(EXERCISE) Could you please retype the records exactly, minus their pictures?

· · · · · · ·

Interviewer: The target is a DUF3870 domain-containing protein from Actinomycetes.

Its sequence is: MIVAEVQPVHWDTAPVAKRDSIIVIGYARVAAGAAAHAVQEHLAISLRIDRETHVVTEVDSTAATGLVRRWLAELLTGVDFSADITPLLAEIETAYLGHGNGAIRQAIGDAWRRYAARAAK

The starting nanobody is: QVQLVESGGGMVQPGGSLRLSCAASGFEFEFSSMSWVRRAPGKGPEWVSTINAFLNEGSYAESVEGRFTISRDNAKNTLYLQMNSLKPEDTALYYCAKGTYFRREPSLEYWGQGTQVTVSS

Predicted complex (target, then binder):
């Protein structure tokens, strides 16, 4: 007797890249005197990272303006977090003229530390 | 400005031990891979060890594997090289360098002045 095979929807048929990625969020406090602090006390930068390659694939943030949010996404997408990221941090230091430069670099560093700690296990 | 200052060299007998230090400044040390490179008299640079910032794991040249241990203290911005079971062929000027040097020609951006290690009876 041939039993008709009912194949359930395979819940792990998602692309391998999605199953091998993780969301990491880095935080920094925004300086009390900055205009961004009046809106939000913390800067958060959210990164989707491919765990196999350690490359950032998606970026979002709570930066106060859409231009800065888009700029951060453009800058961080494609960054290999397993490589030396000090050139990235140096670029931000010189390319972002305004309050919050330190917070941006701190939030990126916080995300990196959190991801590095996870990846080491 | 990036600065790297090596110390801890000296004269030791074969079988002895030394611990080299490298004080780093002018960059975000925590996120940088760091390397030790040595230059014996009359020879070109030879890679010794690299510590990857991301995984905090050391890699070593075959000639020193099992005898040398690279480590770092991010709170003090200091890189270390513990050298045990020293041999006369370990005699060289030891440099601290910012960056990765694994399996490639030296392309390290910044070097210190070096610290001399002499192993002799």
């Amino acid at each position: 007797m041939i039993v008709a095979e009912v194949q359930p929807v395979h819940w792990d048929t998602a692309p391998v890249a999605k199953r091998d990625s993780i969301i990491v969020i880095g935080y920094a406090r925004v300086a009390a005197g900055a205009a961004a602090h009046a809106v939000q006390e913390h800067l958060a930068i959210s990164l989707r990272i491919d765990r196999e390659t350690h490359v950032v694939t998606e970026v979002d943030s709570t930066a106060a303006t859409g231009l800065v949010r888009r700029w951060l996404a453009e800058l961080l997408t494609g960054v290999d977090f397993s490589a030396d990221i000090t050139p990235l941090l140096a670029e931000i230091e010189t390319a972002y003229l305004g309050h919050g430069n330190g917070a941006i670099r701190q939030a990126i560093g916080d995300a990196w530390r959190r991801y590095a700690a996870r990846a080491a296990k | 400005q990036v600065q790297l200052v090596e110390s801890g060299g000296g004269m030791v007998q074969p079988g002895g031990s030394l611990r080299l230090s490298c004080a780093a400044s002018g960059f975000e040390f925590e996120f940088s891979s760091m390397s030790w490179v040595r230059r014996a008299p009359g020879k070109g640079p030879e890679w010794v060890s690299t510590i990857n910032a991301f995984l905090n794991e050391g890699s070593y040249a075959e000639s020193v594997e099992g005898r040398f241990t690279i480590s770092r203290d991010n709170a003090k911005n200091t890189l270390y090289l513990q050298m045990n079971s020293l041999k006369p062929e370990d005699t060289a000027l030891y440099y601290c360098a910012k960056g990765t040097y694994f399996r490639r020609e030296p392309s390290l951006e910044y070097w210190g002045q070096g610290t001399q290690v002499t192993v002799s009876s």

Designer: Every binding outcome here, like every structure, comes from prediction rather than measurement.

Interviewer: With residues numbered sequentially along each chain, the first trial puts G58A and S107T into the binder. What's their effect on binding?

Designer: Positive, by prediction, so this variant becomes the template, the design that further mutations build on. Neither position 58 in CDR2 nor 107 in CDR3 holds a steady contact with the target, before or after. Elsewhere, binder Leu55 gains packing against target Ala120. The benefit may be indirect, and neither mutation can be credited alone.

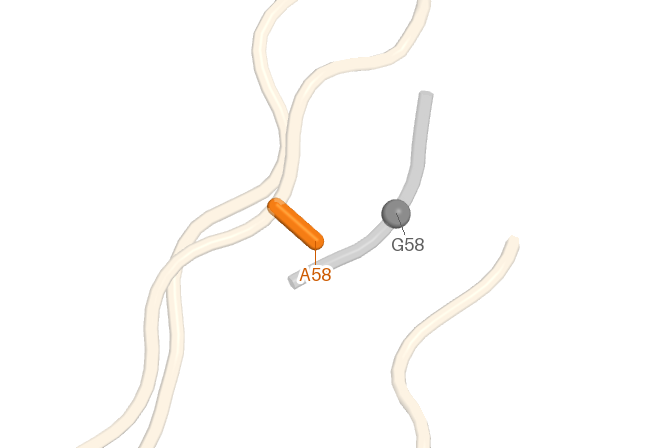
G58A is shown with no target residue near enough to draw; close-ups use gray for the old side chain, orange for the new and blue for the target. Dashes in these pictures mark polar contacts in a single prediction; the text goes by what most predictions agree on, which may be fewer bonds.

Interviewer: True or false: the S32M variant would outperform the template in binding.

· · · · · · ·

(RESULT BELOW)
Interviewer: The target is a DUF3870 domain-containing protein from Actinomycetes.

Its sequence is: MIVAEVQPVHWDTAPVAKRDSIIVIGYARVAAGAAAHAVQEHLAISLRIDRETHVVTEVDSTAATGLVRRWLAELLTGVDFSADITPLLAEIETAYLGHGNGAIRQAIGDAWRRYAARAAK

The starting nanobody is: QVQLVESGGGMVQPGGSLRLSCAASGFEFEFSSMSWVRRAPGKGPEWVSTINAFLNEGSYAESVEGRFTISRDNAKNTLYLQMNSLKPEDTALYYCAKGTYFRREPSLEYWGQGTQVTVSS

Predicted complex (target, then binder):
């Protein structure tokens, strides 16, 4: 007797890249005197990272303006977090003229530390 | 400005031990891979060890594997090289360098002045 095979929807048929990625969020406090602090006390930068390659694939943030949010996404997408990221941090230091430069670099560093700690296990 | 200052060299007998230090400044040390490179008299640079910032794991040249241990203290911005079971062929000027040097020609951006290690009876 041939039993008709009912194949359930395979819940792990998602692309391998999605199953091998993780969301990491880095935080920094925004300086009390900055205009961004009046809106939000913390800067958060959210990164989707491919765990196999350690490359950032998606970026979002709570930066106060859409231009800065888009700029951060453009800058961080494609960054290999397993490589030396000090050139990235140096670029931000010189390319972002305004309050919050330190917070941006701190939030990126916080995300990196959190991801590095996870990846080491 | 990036600065790297090596110390801890000296004269030791074969079988002895030394611990080299490298004080780093002018960059975000925590996120940088760091390397030790040595230059014996009359020879070109030879890679010794690299510590990857991301995984905090050391890699070593075959000639020193099992005898040398690279480590770092991010709170003090200091890189270390513990050298045990020293041999006369370990005699060289030891440099601290910012960056990765694994399996490639030296392309390290910044070097210190070096610290001399002499192993002799």
């Amino acid at each position: 007797m041939i039993v008709a095979e009912v194949q359930p929807v395979h819940w792990d048929t998602a692309p391998v890249a999605k199953r091998d990625s993780i969301i990491v969020i880095g935080y920094a406090r925004v300086a009390a005197g900055a205009a961004a602090h009046a809106v939000q006390e913390h800067l958060a930068i959210s990164l989707r990272i491919d765990r196999e390659t350690h490359v950032v694939t998606e970026v979002d943030s709570t930066a106060a303006t859409g231009l800065v949010r888009r700029w951060l996404a453009e800058l961080l997408t494609g960054v290999d977090f397993s490589a030396d990221i000090t050139p990235l941090l140096a670029e931000i230091e010189t390319a972002y003229l305004g309050h919050g430069n330190g917070a941006i670099r701190q939030a990126i560093g916080d995300a990196w530390r959190r991801y590095a700690a996870r990846a080491a296990k | 400005q990036v600065q790297l200052v090596e110390s801890g060299g000296g004269m030791v007998q074969p079988g002895g031990s030394l611990r080299l230090s490298c004080a780093a400044s002018g960059f975000e040390f925590e996120f940088s891979s760091m390397s030790w490179v040595r230059r014996a008299p009359g020879k070109g640079p030879e890679w010794v060890s690299t510590i990857n910032a991301f995984l905090n794991e050391g890699s070593y040249a075959e000639s020193v594997e099992g005898r040398f241990t690279i480590s770092r203290d991010n709170a003090k911005n200091t890189l270390y090289l513990q050298m045990n079971s020293l041999k006369p062929e370990d005699t060289a000027l030891y440099y601290c360098a910012k960056g990765t040097y694994f399996r490639r020609e030296p392309s390290l951006e910044y070097w210190g002045q070096g610290t001399q290690v002499t192993v002799s009876s």

Designer: Every binding outcome here, like every structure, comes from prediction rather than measurement.

Interviewer: With residues numbered sequentially along each chain, the first trial puts G58A and S107T into the binder. What's their effect on binding?

Designer: Positive, by prediction, so this variant becomes the template, the design that further mutations build on. Neither position 58 in CDR2 nor 107 in CDR3 holds a steady contact with the target, before or after. Elsewhere, binder Leu55 gains packing against target Ala120. The benefit may be indirect, and neither mutation can be credited alone.

G58A is shown with no target residue near enough to draw; close-ups use gray for the old side chain, orange for the new and blue for the target. Dashes in these pictures mark polar contacts in a single prediction; the text goes by what most predictions agree on, which may be fewer bonds.

Interviewer: True or false: the S32M variant would outperform the template in binding.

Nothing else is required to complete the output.